> _What is needed_
Retype the lines below exactly, but only those from the line that has "F39I beside the" through the line that has "F11M beside the target's Ser133 and Tyr134.". Omit every picture.

> _Supplied entries_
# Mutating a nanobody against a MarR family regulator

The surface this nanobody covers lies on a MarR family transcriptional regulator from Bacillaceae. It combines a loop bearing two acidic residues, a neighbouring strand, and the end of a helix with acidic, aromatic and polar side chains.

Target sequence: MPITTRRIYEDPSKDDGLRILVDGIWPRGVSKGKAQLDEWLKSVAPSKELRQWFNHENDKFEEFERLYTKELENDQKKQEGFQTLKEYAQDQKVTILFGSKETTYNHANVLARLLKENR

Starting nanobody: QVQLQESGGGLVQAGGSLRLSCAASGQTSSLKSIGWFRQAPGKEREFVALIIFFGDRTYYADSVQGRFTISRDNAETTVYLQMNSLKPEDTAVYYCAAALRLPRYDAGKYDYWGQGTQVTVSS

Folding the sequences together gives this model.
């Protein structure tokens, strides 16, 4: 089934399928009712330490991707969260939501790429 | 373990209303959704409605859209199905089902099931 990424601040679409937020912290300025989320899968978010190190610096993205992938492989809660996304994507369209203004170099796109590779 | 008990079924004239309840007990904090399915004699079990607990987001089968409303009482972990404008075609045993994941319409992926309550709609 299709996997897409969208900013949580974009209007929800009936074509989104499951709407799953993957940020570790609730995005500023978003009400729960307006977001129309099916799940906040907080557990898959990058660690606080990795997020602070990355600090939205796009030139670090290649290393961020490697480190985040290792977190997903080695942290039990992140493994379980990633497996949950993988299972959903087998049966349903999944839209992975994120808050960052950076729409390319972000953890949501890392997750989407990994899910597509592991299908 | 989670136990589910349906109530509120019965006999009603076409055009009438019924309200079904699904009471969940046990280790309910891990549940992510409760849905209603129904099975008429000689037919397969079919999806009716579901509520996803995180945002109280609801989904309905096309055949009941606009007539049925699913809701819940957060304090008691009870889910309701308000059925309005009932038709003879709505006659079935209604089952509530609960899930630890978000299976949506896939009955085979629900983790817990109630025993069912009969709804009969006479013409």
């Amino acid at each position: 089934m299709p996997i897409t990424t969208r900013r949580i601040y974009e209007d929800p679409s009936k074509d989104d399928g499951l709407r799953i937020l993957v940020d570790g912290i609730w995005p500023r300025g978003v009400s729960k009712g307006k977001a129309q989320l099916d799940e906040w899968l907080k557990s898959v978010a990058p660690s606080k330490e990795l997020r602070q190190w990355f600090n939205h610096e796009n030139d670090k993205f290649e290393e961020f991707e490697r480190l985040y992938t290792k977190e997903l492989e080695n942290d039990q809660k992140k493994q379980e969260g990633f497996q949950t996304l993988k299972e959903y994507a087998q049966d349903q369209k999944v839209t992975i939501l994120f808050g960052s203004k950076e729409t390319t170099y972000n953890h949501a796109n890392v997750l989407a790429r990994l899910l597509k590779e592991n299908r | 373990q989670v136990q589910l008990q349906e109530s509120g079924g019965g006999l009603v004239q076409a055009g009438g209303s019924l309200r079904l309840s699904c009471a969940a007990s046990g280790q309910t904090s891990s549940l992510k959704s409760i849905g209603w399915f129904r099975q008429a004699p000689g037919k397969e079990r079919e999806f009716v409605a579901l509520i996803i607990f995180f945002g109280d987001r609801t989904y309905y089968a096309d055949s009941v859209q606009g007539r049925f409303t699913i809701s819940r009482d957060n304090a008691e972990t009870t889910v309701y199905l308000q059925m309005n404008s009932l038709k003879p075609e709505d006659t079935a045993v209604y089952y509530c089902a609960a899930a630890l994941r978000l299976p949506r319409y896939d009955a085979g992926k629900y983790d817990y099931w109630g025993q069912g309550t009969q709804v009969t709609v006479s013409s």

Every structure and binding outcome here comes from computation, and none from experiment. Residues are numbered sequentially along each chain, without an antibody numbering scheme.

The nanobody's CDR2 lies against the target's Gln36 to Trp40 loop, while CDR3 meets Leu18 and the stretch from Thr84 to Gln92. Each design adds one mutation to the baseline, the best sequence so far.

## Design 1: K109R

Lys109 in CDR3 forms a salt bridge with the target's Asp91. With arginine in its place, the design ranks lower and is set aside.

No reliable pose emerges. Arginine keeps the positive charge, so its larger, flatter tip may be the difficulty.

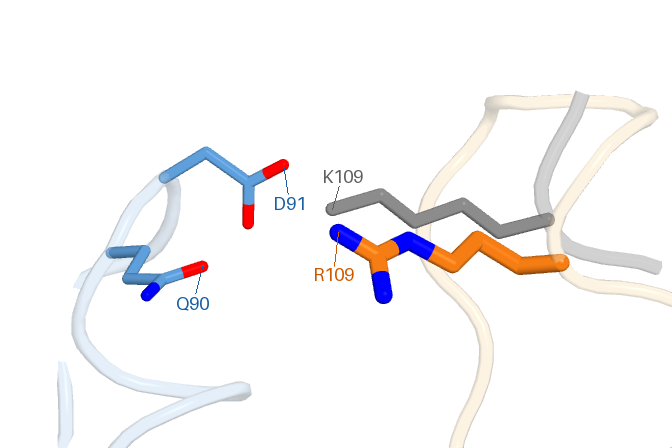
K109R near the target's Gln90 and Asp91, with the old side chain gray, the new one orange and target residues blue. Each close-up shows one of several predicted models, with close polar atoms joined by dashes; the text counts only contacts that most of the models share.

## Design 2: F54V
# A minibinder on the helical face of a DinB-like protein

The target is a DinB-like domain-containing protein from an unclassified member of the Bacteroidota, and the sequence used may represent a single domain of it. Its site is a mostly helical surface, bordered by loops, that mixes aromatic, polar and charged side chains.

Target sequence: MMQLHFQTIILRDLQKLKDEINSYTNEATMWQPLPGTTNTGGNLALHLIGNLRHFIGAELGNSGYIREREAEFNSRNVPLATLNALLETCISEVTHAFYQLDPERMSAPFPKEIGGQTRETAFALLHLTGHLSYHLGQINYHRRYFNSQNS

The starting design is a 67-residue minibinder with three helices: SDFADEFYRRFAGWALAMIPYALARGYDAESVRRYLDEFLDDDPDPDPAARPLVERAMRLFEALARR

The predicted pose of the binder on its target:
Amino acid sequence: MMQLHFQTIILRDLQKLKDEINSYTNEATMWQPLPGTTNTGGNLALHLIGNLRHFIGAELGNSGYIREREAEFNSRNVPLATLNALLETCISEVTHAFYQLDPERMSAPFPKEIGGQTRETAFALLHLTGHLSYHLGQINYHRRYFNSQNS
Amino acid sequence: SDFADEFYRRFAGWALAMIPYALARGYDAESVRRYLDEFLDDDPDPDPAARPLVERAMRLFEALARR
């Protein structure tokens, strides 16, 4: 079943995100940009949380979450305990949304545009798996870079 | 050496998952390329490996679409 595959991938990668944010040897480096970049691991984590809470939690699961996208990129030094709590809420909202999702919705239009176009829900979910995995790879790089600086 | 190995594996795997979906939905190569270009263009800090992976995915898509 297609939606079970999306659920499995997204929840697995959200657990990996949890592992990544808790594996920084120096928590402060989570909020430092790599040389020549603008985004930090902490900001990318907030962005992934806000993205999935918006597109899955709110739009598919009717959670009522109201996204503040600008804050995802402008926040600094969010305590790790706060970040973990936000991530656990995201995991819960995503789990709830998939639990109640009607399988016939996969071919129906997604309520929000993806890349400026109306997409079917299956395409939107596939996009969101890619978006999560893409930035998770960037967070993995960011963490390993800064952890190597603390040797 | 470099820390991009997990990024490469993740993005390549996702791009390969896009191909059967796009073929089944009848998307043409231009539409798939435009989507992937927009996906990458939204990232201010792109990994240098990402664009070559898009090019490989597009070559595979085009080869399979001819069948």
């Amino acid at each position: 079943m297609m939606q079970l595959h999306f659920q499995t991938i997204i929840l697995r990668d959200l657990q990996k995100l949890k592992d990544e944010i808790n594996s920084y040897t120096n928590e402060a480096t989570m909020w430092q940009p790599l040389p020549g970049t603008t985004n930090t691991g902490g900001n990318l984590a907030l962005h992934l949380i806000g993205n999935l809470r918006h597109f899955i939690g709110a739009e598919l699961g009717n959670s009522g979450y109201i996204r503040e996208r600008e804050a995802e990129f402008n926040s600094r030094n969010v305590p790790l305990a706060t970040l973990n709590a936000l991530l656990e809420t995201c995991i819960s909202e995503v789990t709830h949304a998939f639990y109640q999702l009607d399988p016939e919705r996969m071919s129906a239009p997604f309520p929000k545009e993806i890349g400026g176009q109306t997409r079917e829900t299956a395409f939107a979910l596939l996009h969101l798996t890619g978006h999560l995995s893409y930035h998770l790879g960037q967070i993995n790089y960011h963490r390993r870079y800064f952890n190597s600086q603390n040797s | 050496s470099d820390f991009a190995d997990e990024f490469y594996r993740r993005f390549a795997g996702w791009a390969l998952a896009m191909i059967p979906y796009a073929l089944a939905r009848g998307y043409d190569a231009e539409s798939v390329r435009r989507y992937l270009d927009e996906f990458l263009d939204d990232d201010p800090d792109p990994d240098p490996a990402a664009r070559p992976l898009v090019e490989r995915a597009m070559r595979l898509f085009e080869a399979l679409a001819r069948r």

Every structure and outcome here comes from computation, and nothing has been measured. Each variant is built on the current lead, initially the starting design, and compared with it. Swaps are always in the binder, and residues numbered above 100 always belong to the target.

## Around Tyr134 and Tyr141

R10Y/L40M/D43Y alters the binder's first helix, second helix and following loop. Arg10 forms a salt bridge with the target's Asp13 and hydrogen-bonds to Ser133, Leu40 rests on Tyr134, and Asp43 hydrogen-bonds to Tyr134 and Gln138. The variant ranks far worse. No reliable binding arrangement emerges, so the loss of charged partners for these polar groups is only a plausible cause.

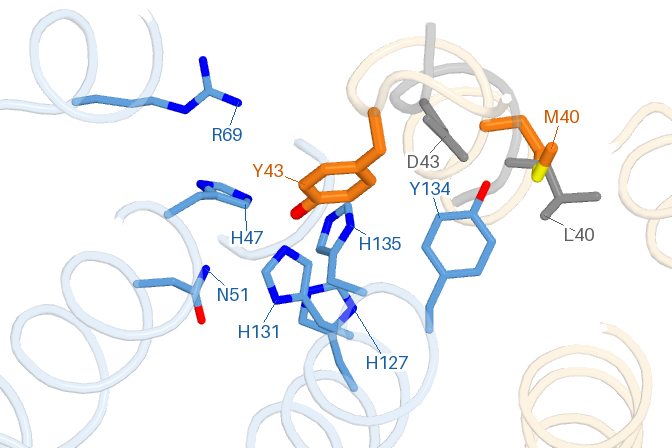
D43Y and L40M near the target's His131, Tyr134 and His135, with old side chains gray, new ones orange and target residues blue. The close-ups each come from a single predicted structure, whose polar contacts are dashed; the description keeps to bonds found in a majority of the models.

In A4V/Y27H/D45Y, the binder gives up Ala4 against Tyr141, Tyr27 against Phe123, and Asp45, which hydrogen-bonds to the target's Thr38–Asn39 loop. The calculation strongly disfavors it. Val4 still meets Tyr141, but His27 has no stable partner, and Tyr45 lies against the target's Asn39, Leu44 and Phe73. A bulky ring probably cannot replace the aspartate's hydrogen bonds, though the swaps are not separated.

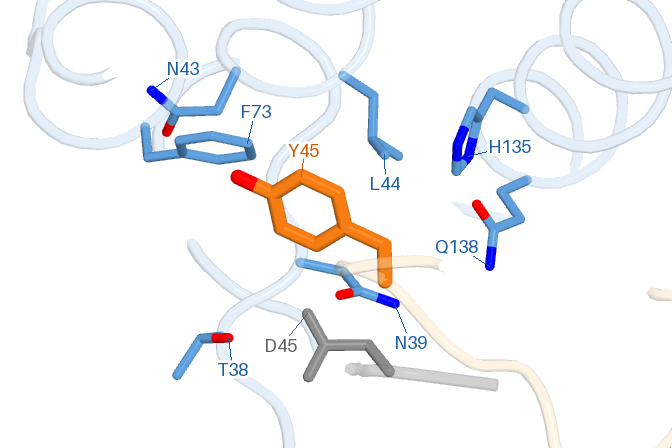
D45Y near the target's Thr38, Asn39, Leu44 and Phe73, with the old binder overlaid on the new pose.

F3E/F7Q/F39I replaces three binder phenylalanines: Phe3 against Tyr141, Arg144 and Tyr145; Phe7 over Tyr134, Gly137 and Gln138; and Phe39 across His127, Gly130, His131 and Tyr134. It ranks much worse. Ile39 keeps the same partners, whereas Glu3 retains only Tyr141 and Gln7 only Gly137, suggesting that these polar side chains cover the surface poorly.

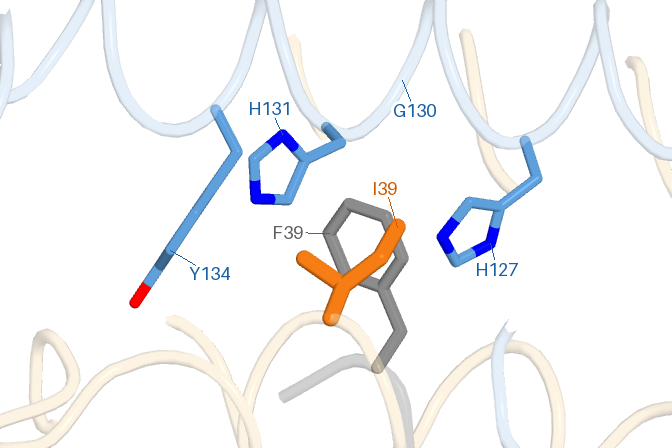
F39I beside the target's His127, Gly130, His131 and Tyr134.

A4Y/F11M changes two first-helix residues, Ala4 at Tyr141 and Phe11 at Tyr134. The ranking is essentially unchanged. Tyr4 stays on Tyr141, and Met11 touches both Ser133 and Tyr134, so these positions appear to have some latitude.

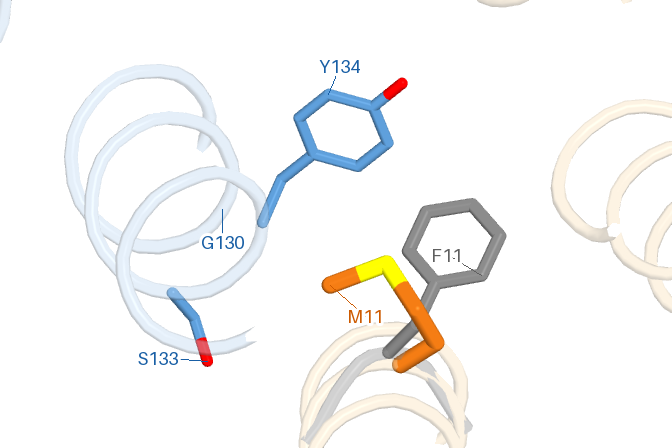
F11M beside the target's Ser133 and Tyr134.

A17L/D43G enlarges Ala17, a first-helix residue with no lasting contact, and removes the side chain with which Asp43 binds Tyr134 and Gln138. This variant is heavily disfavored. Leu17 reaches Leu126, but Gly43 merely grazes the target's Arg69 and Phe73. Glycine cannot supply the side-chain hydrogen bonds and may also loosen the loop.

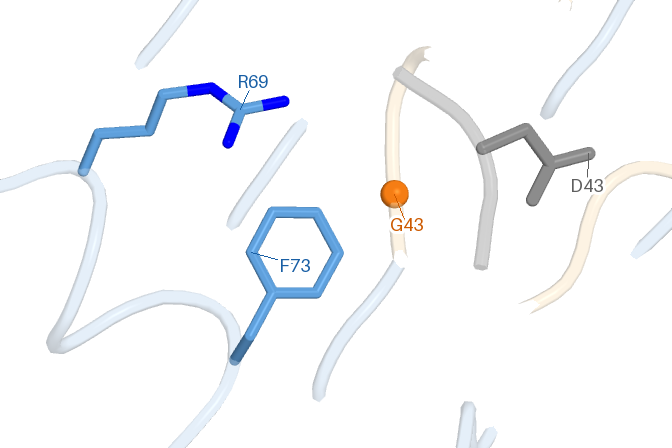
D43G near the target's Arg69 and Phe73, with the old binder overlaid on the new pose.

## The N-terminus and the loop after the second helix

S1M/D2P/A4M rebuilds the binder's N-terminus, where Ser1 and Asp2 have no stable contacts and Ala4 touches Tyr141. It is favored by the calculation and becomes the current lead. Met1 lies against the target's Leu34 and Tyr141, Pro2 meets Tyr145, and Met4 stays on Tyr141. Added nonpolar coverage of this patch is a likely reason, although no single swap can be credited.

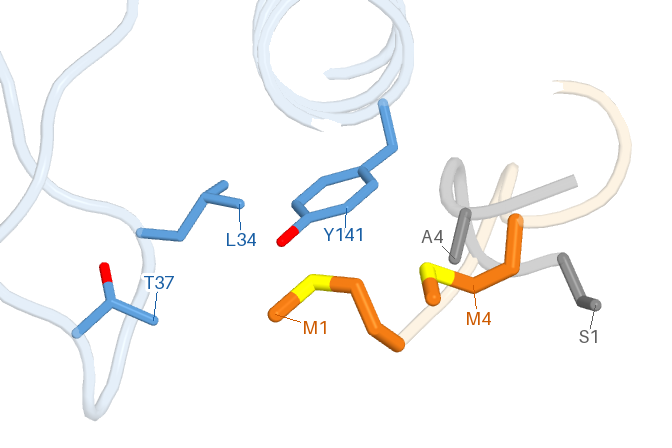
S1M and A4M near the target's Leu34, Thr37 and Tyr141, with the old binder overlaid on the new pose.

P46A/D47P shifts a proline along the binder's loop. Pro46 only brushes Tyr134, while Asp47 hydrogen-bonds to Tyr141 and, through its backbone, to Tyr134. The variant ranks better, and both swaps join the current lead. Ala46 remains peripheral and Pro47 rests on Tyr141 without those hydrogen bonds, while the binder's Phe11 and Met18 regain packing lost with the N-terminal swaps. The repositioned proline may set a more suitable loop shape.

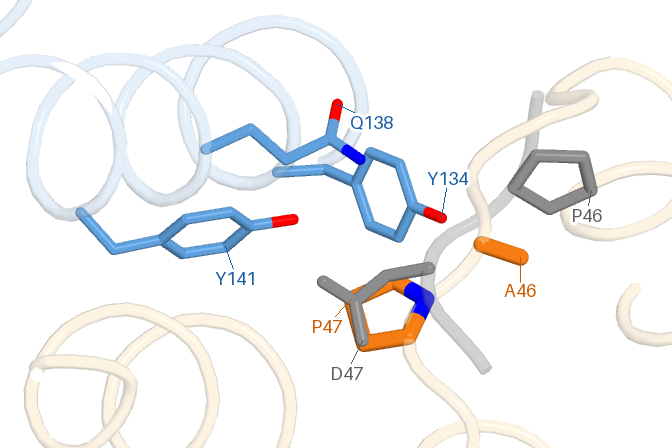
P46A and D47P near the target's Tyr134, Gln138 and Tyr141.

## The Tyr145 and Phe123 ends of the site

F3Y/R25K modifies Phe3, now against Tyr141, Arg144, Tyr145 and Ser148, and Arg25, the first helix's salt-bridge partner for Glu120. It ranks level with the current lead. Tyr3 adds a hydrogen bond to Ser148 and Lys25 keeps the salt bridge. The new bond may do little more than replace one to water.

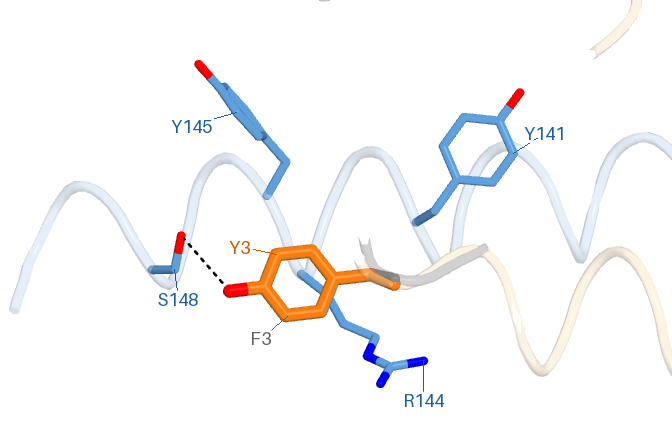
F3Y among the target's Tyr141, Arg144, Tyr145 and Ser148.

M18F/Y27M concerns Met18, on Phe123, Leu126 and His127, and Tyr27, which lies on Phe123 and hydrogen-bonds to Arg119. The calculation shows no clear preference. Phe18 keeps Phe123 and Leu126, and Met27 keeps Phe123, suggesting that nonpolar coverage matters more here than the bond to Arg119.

> _Written solution_
F39I beside the target's His127, Gly130, His131 and Tyr134.

A4Y/F11M changes two first-helix residues, Ala4 at Tyr141 and Phe11 at Tyr134. The ranking is essentially unchanged. Tyr4 stays on Tyr141, and Met11 touches both Ser133 and Tyr134, so these positions appear to have some latitude.

F11M beside the target's Ser133 and Tyr134.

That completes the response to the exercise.